Haemophilia A

Haemophilia A is due to a deficiency of Factor VIII. Although a rare condition, this is one of the most common of the clotting factor deficiencies. The genetic defect is sex-linked and approximately 1 in 10,000 are affected. Depending on the concentration of Factor VIII in the blood, patients with haemophilia are classified as having a severe, moderate or mild condition. (See table below).

Table 1 - Correlation of coagulation factor activity and severity in Haemophilia A and B

Coagulation Factor Activity (% normal*)Clinical Manifestation
≤1Severe - frequent spontaneous bleeds from early life, joint deformity and crippling if not adequately treated
>1 to <5Moderate - post-traumatic bleeding, occasional spontaneous bleeds
≥5Mild - post-traumatic bleeding
* Normal is 100% and is defined as 100 international units (IU) of the factor per dL of blood. 'Normal' coagulation factor activity can range from 50 - 200%. About one-third of carriers have low or subnormal activity. In normal pregnancy, activity levels may exceed 200%.

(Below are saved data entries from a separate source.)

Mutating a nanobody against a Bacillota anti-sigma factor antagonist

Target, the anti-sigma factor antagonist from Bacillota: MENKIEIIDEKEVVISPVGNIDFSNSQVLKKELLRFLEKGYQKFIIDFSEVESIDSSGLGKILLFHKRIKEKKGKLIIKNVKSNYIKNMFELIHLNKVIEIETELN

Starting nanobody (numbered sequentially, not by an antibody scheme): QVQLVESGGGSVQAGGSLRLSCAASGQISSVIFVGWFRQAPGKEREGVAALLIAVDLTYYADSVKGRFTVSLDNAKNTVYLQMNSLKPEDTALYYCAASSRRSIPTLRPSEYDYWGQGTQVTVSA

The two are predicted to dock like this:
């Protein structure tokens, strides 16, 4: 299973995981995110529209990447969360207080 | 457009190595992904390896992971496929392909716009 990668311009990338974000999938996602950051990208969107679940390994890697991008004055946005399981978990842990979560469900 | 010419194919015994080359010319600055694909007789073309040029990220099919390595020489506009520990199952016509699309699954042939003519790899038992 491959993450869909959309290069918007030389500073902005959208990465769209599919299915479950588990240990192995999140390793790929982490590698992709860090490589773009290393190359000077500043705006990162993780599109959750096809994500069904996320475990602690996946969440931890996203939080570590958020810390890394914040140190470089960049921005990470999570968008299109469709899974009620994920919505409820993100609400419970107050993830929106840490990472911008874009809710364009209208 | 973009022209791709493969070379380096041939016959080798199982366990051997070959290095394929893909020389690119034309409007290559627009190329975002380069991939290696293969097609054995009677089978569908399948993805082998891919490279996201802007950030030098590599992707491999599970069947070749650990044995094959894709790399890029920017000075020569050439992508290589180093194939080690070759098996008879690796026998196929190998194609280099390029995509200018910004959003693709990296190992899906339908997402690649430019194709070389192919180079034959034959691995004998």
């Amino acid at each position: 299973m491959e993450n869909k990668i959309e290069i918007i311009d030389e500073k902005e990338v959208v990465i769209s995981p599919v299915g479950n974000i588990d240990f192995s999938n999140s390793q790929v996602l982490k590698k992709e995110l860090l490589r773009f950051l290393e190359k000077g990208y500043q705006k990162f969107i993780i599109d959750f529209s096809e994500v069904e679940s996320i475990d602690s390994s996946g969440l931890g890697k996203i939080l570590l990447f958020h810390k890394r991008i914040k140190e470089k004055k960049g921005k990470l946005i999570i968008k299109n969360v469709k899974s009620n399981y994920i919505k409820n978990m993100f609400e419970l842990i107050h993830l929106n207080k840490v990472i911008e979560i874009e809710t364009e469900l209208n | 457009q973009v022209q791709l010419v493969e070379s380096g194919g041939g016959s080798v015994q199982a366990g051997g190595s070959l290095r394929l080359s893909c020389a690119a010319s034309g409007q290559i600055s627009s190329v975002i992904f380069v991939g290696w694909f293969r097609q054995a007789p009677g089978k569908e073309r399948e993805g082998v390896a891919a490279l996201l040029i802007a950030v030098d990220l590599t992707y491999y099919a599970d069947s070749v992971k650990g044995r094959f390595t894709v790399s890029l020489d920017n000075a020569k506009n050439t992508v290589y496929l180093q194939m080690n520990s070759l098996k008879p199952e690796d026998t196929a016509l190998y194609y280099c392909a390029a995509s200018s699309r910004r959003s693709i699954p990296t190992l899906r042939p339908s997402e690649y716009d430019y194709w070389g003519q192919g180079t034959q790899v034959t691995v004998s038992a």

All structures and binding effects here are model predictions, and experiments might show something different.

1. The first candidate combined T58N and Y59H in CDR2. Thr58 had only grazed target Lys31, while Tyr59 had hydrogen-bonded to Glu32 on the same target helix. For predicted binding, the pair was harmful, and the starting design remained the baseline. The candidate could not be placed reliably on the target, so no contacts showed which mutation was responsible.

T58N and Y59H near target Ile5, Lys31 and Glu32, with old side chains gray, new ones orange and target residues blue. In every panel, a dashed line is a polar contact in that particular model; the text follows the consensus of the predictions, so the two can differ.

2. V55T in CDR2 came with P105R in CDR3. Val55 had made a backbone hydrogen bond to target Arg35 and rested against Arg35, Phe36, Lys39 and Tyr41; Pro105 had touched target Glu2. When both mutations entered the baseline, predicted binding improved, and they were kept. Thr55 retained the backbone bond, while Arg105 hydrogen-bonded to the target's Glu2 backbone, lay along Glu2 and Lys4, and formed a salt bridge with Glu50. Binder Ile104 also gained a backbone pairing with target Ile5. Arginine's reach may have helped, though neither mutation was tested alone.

If untreated, patients with severe deficiencies may have frequent spontaneous bleeding into joints and muscles; they bleed excessively during minor surgery (e.g. tooth extraction) and may suffer life-threatening bleeding from trauma or even relatively minor injury. Replacement of the missing Factor VIII corrects the bleeding problem. Patients with severe haemophilia are usually treated at home injecting themselves either prophylactically or when they experience a bleed - the latter known as 'on demand' treatment.